II: There is one last thing I wanted to ask you about: your contribution to the Robert Walser show. I heard you mention his Microscripts and the fact that they were written in tiny handwriting, in an archaic script, using pencil. This goes along with your careful attention to techniques, surfaces, and tools in general. Will you speak about how you decided on the subway writers’ photograph series as a contribution to that exhibition?

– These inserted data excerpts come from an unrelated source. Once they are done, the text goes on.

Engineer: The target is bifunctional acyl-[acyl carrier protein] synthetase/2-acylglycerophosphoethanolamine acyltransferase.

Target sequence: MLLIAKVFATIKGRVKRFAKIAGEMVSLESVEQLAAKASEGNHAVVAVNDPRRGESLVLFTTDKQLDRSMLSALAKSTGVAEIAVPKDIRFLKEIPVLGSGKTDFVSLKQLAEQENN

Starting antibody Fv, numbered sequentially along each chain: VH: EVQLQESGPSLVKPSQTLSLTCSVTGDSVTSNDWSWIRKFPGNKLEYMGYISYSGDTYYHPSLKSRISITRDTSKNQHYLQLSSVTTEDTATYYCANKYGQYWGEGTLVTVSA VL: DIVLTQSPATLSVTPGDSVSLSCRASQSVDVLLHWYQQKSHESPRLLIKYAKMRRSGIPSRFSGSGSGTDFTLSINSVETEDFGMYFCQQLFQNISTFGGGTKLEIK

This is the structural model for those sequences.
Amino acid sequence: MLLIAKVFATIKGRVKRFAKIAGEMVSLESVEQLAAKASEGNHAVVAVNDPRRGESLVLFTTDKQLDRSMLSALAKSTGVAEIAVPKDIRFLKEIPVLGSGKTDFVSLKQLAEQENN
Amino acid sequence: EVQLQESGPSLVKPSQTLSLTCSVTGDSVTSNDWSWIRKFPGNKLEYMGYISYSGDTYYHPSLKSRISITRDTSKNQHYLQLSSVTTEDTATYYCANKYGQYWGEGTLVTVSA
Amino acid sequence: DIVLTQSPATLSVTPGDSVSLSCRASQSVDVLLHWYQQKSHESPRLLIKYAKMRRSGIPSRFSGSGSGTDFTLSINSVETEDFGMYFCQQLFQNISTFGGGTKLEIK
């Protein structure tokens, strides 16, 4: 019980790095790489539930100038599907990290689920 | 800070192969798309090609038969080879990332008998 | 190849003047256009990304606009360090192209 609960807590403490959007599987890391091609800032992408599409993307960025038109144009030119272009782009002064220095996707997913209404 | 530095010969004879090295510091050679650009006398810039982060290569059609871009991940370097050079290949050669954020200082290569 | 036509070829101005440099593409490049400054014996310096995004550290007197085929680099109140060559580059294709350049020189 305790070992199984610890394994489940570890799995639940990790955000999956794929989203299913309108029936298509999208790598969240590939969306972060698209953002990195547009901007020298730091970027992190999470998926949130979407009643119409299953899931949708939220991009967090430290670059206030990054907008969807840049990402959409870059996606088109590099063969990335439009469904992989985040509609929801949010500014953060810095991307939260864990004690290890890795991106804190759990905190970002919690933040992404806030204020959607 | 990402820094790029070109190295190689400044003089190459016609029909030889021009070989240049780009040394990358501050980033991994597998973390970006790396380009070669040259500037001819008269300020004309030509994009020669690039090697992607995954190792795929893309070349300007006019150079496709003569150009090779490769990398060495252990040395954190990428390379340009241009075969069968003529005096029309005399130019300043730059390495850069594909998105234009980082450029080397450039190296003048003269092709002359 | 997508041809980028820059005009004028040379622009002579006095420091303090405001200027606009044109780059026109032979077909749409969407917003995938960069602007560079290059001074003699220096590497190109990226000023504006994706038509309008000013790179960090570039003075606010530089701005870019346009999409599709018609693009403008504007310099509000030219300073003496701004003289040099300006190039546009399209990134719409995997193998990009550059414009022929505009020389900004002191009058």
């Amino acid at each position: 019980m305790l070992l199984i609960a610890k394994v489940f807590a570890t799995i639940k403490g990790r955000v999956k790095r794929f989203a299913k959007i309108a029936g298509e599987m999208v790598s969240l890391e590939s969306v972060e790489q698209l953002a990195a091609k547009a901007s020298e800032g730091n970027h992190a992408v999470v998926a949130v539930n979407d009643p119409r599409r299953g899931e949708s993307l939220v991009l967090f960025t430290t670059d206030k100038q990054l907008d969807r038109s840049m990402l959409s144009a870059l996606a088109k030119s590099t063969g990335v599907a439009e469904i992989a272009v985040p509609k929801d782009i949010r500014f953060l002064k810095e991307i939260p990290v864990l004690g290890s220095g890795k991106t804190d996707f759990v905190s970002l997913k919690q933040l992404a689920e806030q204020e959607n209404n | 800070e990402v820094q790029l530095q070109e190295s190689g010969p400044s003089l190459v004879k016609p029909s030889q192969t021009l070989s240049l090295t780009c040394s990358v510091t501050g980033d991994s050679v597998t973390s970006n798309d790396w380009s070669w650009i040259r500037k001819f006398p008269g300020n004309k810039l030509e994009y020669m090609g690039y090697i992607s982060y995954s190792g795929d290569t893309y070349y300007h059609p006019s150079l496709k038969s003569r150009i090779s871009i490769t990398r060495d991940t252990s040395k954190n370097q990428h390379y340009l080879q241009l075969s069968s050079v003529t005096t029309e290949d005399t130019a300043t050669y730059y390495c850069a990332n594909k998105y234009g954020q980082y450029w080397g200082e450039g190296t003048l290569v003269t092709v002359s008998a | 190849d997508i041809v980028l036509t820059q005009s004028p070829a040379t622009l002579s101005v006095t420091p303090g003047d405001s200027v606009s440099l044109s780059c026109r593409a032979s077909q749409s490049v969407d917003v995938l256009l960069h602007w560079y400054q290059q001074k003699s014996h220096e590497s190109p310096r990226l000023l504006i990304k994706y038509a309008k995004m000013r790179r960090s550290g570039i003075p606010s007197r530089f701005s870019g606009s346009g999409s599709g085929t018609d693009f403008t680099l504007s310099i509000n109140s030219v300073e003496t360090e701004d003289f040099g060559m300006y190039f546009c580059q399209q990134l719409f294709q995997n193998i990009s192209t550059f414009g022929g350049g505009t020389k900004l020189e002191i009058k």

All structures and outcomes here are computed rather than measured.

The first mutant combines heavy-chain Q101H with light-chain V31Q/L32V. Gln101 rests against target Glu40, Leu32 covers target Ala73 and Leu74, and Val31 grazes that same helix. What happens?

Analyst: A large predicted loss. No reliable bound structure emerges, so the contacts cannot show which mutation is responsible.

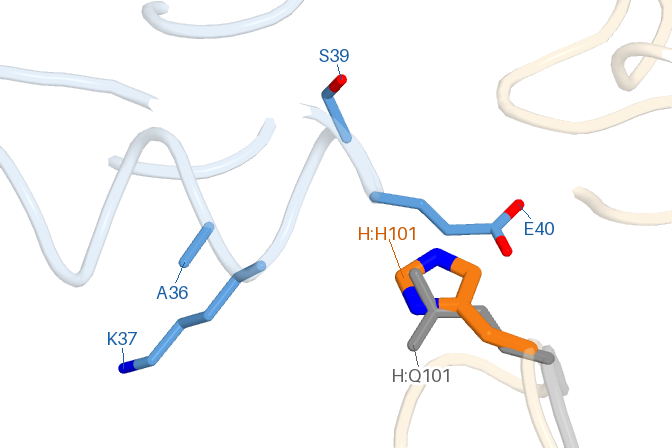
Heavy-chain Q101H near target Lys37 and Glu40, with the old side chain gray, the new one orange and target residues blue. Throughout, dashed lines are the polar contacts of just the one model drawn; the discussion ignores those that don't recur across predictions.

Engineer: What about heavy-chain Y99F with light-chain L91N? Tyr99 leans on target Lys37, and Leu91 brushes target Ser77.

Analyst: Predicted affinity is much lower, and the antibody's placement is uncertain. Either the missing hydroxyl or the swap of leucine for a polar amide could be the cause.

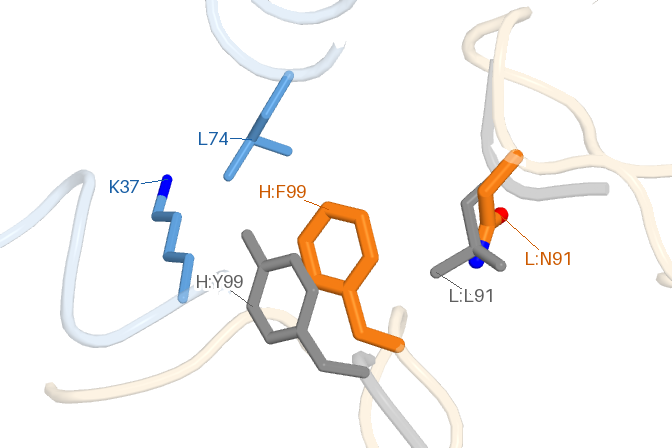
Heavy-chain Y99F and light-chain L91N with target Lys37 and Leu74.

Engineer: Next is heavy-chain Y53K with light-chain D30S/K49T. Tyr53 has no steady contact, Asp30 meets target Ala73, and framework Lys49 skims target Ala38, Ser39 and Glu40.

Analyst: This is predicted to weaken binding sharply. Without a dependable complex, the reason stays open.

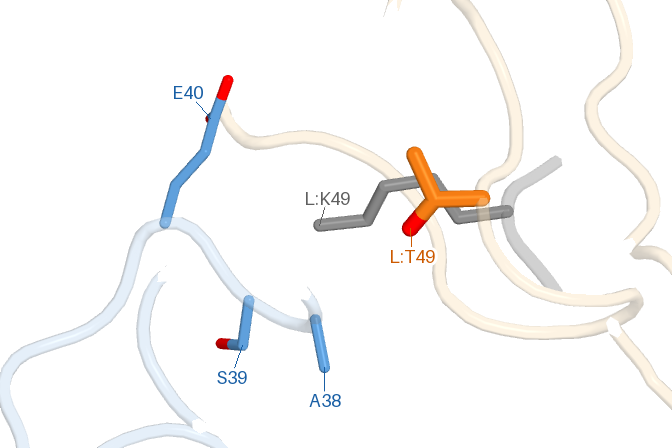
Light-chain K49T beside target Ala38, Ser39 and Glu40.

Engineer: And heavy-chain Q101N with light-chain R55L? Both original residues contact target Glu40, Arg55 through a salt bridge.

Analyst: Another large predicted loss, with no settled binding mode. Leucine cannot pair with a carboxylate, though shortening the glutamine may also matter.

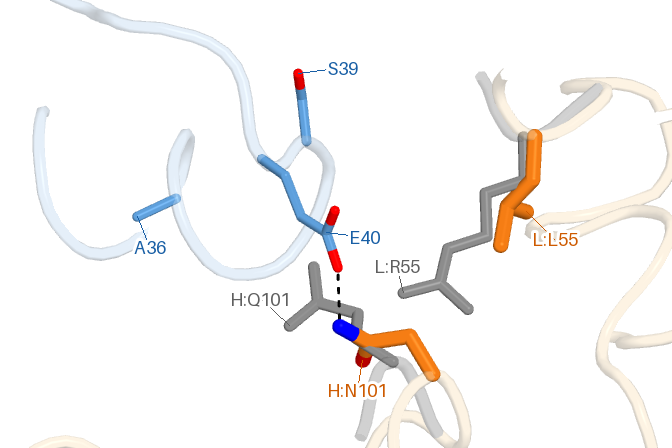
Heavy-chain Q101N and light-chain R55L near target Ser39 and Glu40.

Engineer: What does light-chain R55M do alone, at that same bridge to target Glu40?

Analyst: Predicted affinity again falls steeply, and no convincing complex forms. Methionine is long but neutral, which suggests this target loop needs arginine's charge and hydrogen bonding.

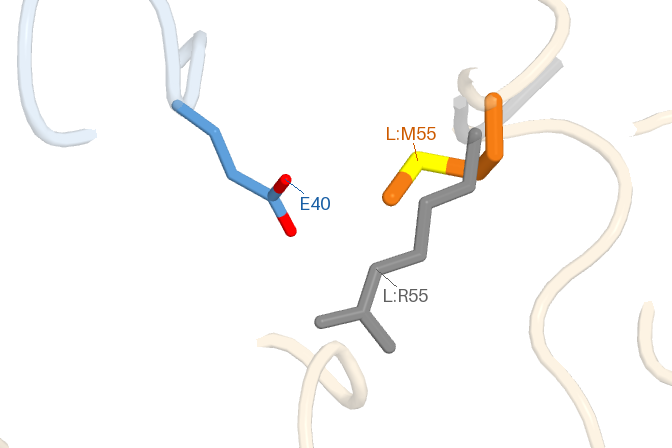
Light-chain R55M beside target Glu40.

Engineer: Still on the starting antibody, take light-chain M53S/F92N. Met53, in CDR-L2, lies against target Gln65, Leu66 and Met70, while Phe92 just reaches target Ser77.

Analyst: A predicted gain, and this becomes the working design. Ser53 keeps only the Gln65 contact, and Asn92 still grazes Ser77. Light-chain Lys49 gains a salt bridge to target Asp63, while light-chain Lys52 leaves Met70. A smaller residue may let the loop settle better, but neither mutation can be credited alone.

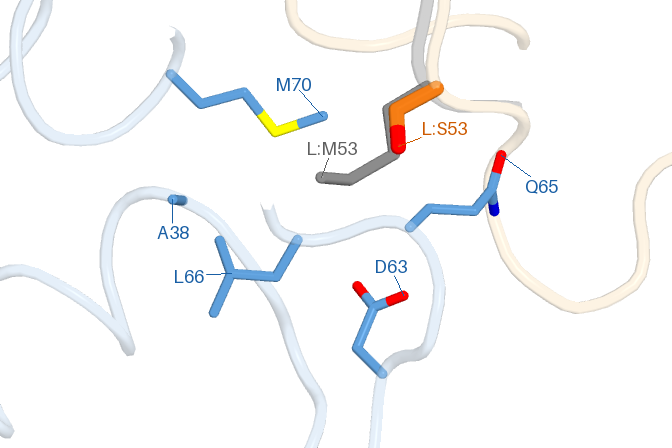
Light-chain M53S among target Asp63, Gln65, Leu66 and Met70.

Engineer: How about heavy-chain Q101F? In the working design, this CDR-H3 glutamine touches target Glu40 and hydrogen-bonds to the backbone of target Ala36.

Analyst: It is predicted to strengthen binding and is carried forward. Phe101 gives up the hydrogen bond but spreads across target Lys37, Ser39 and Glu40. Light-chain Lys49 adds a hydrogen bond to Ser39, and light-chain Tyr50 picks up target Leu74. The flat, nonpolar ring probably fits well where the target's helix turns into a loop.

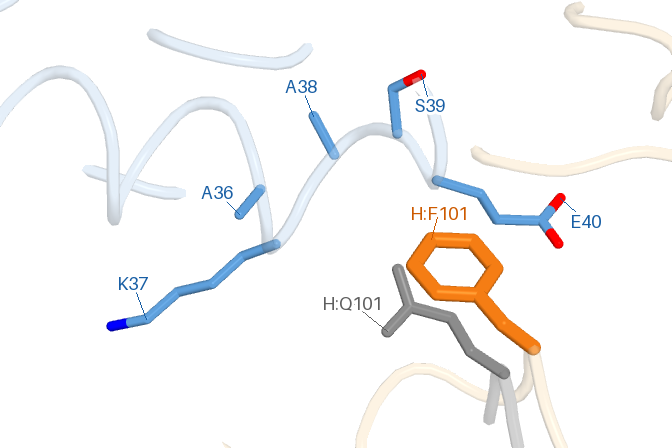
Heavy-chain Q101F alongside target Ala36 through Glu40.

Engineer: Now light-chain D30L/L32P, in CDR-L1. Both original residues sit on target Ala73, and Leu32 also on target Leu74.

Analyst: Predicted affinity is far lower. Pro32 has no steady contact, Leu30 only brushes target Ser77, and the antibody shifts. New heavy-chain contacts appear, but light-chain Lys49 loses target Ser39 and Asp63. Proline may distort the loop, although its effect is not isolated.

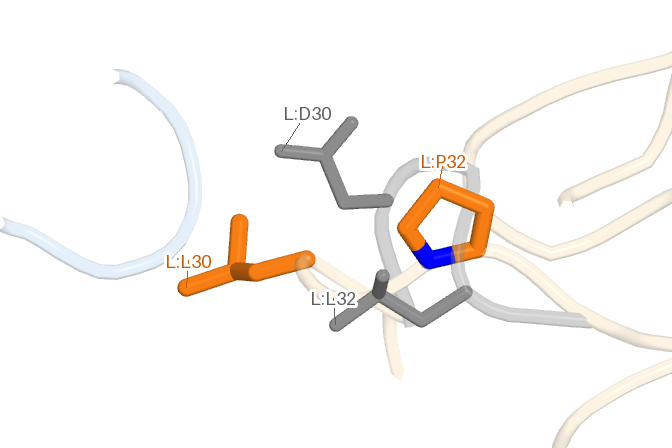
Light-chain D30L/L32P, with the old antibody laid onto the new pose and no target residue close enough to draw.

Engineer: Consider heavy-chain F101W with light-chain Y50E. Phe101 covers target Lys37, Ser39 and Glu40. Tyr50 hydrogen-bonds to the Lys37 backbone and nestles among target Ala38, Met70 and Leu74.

MD: Donald Young asked a group of artist to each make a work in response to Robert Walser. He also asked me if I would write something. I had been wanting to take pictures of people writing on the subway for a really long time, but this was in the category of things I didn’t allow myself to do: photographing strangers on the subway was taboo. At the same time, I really wanted to do it. When I got the invitation from Donald, I immediately thought of the Microscripts in relation to subway writers with their notebooks and cross-words, and I decided: I’m doing this. I’ll deal with the consequences later. I was also reading [Jean] Genet alongside Walser and I started to see the correspondence between them. How they both led quasi-ascetic, monk lifestyles, for instance. So I wrote a text where I cross Genet with Walser, and wrote about my impressions of reading them together, mostly at night. I had a mixed response to Walser: certain things blew me away, and others left me indifferent, such as the novel, The Tanners. Many of his books and stories have this absurd, surrealist quality, and those especially I’d read at night. Same with Genet’s unfinished Prisoner Of Love. Certain books are good to read in the middle of the night while you’re waiting for the sleeping pill to kick in. They co-mingle with your dream life and feed your imagination.